*** Opening of Extracted entries ***

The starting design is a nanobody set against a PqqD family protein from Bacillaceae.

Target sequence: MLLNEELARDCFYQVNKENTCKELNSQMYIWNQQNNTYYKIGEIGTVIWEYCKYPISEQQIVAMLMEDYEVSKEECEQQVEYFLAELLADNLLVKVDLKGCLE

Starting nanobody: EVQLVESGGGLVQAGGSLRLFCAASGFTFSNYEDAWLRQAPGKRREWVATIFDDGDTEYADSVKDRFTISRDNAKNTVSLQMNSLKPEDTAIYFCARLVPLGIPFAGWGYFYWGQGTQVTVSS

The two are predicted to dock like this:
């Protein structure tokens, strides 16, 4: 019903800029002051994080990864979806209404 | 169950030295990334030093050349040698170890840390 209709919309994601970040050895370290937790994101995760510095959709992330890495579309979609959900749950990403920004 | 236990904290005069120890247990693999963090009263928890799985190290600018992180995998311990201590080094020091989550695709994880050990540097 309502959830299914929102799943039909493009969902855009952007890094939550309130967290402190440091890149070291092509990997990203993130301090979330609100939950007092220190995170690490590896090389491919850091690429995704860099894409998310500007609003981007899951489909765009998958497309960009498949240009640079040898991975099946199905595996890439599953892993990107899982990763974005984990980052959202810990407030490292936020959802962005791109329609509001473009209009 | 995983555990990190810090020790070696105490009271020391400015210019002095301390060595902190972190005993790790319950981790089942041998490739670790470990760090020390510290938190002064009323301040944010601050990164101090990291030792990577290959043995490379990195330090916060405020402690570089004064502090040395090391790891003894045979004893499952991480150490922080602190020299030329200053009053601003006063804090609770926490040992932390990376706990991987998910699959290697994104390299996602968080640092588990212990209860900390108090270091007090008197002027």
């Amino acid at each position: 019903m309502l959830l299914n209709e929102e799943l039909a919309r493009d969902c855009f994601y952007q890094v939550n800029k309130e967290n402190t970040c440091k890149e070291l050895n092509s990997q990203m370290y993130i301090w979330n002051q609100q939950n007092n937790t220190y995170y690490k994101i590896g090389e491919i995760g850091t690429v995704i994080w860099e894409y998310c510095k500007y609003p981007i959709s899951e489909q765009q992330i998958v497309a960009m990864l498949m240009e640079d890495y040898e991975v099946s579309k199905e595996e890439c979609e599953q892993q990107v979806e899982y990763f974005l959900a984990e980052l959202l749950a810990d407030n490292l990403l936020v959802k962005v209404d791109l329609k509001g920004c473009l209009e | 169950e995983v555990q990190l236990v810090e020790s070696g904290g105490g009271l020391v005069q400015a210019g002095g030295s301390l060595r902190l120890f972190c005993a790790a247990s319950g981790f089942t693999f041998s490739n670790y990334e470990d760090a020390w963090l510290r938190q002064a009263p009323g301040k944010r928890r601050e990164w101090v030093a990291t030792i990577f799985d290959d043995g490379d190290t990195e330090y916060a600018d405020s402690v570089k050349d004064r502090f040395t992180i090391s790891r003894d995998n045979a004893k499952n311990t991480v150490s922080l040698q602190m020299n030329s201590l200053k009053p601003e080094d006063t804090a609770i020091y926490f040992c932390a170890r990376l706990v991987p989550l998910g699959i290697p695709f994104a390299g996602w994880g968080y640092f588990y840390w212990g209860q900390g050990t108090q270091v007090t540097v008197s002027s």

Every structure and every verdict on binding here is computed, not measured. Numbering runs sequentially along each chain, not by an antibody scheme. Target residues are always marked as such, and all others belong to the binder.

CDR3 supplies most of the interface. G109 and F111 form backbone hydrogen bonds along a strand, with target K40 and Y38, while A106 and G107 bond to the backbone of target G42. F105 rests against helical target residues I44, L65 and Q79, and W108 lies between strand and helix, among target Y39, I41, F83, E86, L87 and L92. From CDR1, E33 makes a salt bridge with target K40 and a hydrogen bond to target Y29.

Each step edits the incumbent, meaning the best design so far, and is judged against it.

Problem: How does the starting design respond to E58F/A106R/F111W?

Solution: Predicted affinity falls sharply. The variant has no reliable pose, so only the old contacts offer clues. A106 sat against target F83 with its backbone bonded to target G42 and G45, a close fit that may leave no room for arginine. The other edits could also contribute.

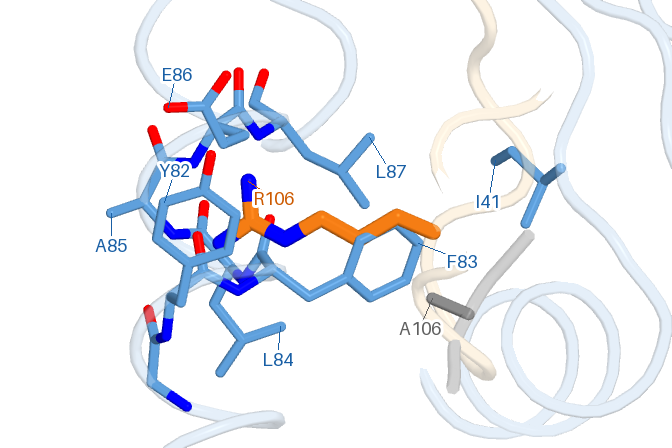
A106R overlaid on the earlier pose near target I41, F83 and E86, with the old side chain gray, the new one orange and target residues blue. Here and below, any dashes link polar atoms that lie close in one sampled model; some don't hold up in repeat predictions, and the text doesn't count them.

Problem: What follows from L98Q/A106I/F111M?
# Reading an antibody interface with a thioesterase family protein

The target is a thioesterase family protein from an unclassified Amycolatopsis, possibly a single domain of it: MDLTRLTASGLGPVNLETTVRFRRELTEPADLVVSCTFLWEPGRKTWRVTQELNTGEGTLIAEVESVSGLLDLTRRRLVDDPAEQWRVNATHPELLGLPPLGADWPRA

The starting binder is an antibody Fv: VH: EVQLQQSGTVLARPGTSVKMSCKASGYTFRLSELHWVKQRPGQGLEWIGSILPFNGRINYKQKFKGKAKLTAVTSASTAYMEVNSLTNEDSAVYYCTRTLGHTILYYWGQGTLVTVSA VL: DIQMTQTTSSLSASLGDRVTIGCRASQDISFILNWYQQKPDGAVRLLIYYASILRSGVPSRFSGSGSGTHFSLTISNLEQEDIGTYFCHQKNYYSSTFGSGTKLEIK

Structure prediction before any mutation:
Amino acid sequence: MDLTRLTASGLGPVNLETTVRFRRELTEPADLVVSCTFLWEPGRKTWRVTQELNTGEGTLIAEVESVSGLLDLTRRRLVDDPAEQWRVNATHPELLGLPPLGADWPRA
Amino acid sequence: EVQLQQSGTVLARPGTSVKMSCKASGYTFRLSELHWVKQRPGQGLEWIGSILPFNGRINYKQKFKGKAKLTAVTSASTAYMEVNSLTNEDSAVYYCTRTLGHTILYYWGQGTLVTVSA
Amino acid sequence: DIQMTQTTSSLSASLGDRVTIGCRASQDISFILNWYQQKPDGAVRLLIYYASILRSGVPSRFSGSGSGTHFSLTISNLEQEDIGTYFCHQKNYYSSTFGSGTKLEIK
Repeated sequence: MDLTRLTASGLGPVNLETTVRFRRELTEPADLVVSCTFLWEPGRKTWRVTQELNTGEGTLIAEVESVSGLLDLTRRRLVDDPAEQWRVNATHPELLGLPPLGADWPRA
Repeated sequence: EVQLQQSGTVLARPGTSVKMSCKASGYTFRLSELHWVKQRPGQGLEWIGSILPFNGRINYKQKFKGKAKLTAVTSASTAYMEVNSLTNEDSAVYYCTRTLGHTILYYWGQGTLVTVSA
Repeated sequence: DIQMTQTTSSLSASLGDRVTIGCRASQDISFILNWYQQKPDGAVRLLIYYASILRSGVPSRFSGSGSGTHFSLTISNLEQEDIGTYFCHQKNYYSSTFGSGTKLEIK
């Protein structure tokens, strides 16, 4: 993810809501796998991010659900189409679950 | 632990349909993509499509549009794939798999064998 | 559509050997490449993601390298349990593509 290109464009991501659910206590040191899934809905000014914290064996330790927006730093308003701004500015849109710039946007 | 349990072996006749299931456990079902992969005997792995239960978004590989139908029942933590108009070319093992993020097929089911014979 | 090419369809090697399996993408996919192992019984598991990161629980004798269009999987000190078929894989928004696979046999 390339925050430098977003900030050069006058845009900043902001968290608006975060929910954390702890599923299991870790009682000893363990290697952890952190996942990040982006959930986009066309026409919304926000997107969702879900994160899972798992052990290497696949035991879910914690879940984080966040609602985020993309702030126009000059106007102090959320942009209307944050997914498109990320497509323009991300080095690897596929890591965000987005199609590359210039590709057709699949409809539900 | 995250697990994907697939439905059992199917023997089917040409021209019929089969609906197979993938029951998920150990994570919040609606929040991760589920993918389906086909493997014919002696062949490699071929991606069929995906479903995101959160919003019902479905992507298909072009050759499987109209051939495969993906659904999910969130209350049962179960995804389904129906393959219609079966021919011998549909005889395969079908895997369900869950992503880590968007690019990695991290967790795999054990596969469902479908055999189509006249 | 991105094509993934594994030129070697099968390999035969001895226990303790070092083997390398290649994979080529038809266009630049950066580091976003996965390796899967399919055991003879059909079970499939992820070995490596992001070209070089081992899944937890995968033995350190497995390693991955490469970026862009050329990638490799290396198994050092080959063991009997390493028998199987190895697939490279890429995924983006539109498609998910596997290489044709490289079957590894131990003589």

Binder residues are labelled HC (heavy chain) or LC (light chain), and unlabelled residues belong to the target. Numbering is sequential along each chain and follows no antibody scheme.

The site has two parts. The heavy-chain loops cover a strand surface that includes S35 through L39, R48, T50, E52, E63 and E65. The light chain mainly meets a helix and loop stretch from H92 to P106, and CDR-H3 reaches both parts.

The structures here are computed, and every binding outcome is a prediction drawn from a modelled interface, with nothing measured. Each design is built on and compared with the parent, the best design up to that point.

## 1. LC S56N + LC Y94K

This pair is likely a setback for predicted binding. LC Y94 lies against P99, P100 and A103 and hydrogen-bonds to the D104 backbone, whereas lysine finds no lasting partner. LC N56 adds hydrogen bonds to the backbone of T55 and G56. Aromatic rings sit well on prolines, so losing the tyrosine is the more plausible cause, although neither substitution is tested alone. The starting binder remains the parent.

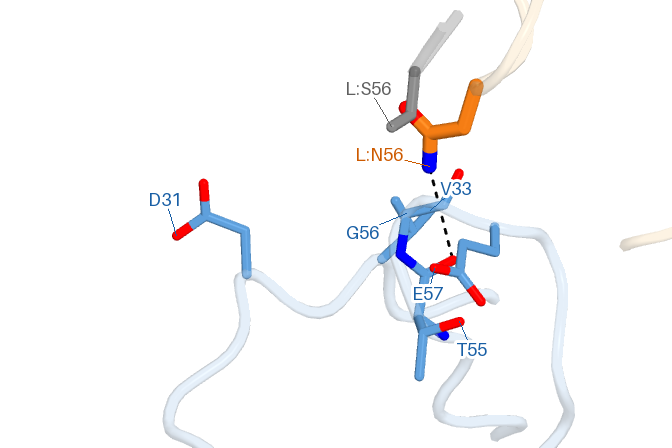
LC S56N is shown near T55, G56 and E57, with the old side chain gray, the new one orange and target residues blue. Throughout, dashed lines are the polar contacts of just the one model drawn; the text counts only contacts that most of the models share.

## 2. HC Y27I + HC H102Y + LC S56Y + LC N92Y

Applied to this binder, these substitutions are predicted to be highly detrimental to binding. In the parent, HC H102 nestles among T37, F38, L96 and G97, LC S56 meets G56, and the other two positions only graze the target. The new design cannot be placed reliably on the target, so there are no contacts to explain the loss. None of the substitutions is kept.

*** Close of Extracted entries ***

Your objective
Return each line of the material above in which the string "blue" appears.

Written answer
A106R overlaid on the earlier pose near target I41, F83 and E86, with the old side chain gray, the new one orange and target residues blue. Here and below, any dashes link polar atoms that lie close in one sampled model; some don't hold up in repeat predictions, and the text doesn't count them.
LC S56N is shown near T55, G56 and E57, with the old side chain gray, the new one orange and target residues blue. Throughout, dashed lines are the polar contacts of just the one model drawn; the text counts only contacts that most of the models share.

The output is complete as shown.